Notably, in his humorously titled 2004 essay
My Dreadful Failure as an Australian Filmmaker, auteur Philip Brophy wrote regarding his debut feature
Body Melt, “
Ten years ago, I thought it would be really fun to get the then 'Coles girl' (Lisa McCune) to drop her placenta one month prior to child birth, then have the placenta force it's way down her husband's (Brett Climo) throat while her womb explodes. I also thought it would be a barrel of monkeys to kill a whole lot of soapie stars in a feature film. I also thought people would like it. Here in Australia, they sure didn't. Body Melt had no 'hero', no 'journey', no '3-act-structure', no 'multicultural aspirations', and no condescending dismissal of bogan suburbia (very important in quality Aussie comedy). Late last year Tarantino proclaimed Body Melt 'the best Australian film of the 90's' - but hey, what would he know? David Stratton hit it better on the mark: ‘Pity.’” Since
Body Melt, like a lot of so-called
body horror films, tends to be a flick that people either love or love to hate, it should be no surprise that
Salt, Saliva, Sperm and Sweat has suffered a similar fate in terms of obtaining a dubious reputation. Indeed, in the book
Censorship: A World Encyclopedia edited by Derek Jones, Irish film professor and movie producer Dr. Rod Stoneman (who via the Irish Film Board, acted as an executive producer on Peter Mullan’s
The Magdalene Sisters (2002)) noted that, aside from being heavily reedited when it was screened on British TV in 1990, Brophy’s film was found to be mighty offensive by certain Scottish college students. Indeed, as Dr. Stoneman wrote in the book, “
There was, however, further controversy about SALT, SALIVA, SPERM AND SWEAT at a student seminar on censorship in Glasgow University the year after its transmission. The necessary mischief involved in pushing the boundaries of British television with such a deliberately rude and shocking piece were challenged by a student audience, who thought that the desirous look from the main character to a young boy drying himself by the fire after a bath (which had been reduced from a prolonged stare to a glancing ambiguity in the cut version) was still outrageous and unacceptable. Some young people apparently felt that child sex abuse was too serious an issue to be played with in a satire about something else.”

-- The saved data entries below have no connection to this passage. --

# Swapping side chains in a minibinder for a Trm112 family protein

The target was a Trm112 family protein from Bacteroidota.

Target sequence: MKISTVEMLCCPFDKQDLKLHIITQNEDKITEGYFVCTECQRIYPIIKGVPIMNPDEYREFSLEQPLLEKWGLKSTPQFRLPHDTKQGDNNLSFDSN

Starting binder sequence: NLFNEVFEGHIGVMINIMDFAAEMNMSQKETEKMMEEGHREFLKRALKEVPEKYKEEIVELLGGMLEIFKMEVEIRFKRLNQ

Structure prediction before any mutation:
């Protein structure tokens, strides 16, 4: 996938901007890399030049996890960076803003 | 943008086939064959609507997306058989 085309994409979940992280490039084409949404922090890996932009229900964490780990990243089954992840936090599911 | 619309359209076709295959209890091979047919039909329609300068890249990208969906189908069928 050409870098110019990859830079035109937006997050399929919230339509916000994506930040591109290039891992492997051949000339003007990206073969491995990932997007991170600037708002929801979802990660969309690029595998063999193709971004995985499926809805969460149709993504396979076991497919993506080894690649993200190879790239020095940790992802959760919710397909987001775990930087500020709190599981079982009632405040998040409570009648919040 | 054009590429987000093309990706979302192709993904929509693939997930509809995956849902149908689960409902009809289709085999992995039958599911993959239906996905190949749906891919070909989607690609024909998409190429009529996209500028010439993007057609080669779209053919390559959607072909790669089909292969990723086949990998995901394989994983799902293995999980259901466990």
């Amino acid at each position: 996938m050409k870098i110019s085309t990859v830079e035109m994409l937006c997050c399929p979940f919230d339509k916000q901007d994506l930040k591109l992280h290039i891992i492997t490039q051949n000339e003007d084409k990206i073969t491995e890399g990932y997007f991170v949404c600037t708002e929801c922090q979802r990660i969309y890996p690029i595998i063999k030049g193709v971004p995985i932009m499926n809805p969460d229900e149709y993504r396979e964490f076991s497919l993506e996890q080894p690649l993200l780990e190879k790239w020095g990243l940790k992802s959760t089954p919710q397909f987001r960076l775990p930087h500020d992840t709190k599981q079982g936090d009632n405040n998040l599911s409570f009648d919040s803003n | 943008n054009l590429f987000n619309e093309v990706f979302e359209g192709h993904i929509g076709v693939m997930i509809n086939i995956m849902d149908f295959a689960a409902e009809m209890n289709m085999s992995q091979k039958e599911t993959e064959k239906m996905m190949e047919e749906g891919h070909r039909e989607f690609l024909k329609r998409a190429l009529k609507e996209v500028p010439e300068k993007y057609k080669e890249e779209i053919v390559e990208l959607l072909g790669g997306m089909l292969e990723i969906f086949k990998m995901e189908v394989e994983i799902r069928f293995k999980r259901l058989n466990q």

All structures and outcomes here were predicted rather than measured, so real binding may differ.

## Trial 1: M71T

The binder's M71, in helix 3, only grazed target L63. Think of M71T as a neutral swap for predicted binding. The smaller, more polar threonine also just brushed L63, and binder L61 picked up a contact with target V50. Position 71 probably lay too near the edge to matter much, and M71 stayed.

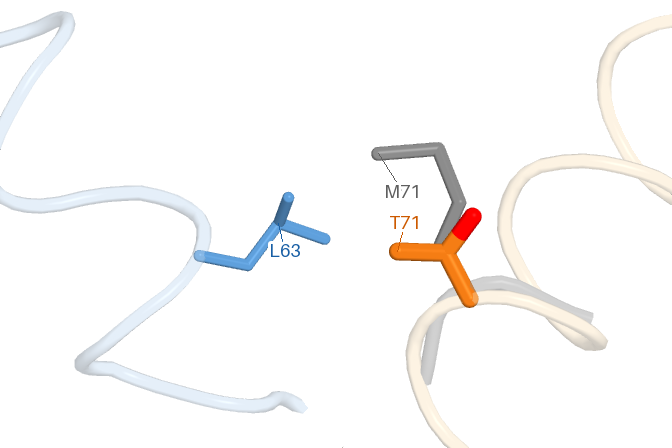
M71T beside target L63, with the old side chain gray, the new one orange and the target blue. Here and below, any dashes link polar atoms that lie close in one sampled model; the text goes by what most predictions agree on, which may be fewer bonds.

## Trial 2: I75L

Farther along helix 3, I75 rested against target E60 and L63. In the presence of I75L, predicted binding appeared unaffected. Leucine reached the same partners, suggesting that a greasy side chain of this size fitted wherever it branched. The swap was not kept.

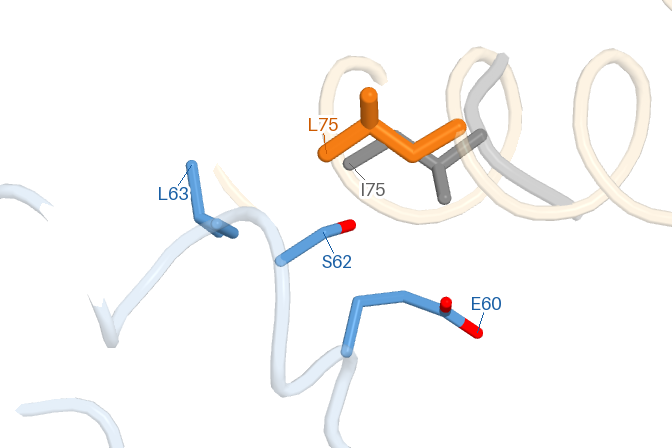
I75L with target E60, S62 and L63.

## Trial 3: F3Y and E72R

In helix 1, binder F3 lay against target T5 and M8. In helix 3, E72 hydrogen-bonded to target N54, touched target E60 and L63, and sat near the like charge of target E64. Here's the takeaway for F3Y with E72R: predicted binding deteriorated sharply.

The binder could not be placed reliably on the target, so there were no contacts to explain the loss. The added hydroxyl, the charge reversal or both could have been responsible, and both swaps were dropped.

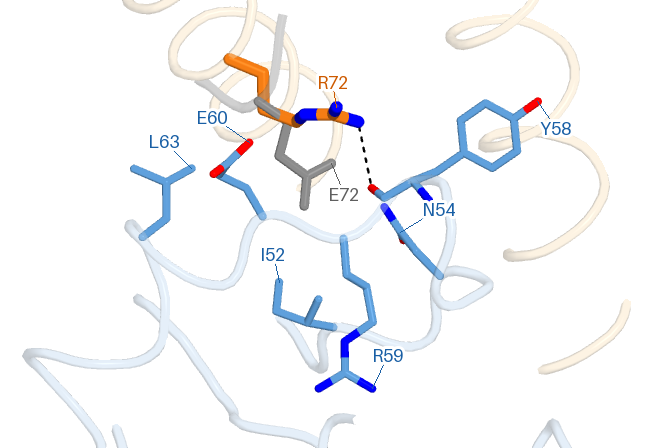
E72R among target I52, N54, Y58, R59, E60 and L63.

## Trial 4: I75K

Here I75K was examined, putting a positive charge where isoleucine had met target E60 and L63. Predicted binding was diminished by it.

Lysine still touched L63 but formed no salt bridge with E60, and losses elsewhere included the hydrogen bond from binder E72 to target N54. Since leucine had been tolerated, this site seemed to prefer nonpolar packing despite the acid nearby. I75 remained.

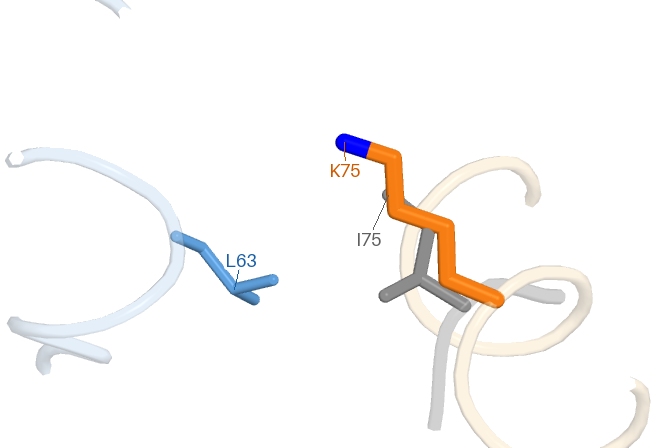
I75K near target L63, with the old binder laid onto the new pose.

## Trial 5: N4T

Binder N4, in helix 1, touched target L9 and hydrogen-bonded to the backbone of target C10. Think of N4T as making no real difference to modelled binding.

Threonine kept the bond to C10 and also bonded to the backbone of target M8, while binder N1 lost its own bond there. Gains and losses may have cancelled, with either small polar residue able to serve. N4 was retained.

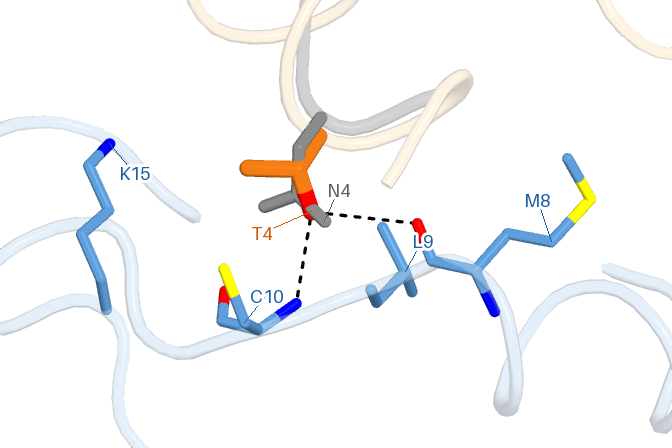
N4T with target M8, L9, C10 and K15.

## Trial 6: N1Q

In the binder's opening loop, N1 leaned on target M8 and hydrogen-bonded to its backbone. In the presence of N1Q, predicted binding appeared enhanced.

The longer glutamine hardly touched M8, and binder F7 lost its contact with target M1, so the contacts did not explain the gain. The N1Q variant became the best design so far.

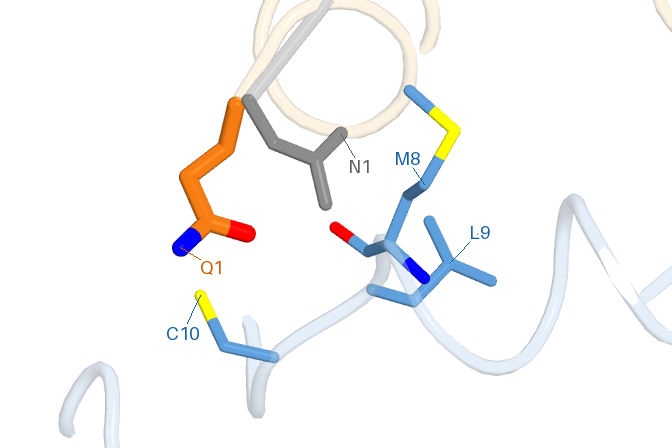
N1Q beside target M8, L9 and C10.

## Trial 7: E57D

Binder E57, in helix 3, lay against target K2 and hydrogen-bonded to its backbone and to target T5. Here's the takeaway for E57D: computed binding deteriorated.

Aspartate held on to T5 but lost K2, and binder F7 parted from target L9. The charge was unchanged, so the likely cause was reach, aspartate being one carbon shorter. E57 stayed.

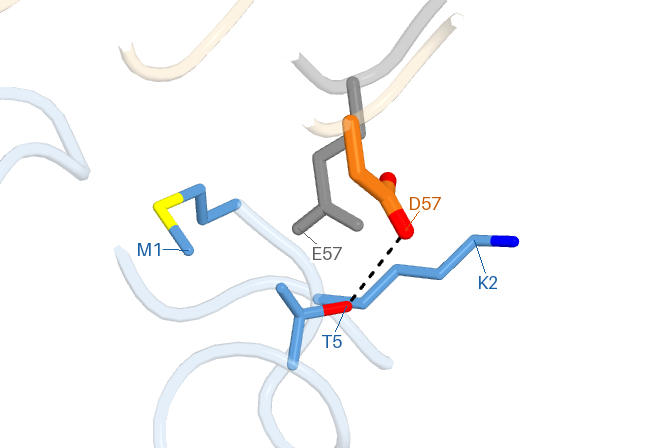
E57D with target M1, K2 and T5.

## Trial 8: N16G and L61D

While not exactly an unequivocal masterpiece,
Salt, Saliva, Sperm and Sweat is almost immaculate in the context of the particular preternatural cinematic universe that it inhabits, sort of like similarly unclassifiable and inexplicable quasi-artsy works like
Themroc (1973) directed by Claude Faraldo and
Animales racionales (1983) aka
Human Animals directed by filmmaker/screenwriter Eligio Herrero. While
Body Melt is undoubtedly regarded as Brophy's celluloid magnum opus, I unquestionably prefer his first film because I found its scathing anti-bourgeois iconoclasm and post-punk anti-aesthetic to be truly unrivaled (while
Body Melt is, at least to some extent, derivative and just too much like the early horror-comedies of Peter Jackson like
Bad Taste (1987) and
Dead Alive (1992) aka
Braindead for my liking). Indeed,
Salt, Saliva, Sperm and Sweat is the film that Nick Zedd and various other dope-addled members of the Cinema of Transgression wish they had directed but lacked the sophistication, artistic prowess, and sense of cinema (to read some of Brophy's essays on film, checkout his
official website). Unlike Zedd and company, Brophy understands that you have to understand the rules of cinema before you break them. If you ever needed a sort of intricate metapolitical argument as to why you should never step foot in an office and you do not feel like reading esoteric Radical Traditionalist writings or suffering the experience of working under some self-important feminist-brainwashed female boss who wishes that her clit would grow into a cock,
Salt, Saliva, Sperm and Sweat should provide you with enough fiercely fucked food-for-thought to inspire you to prefer doing manual labor over shuffling papers.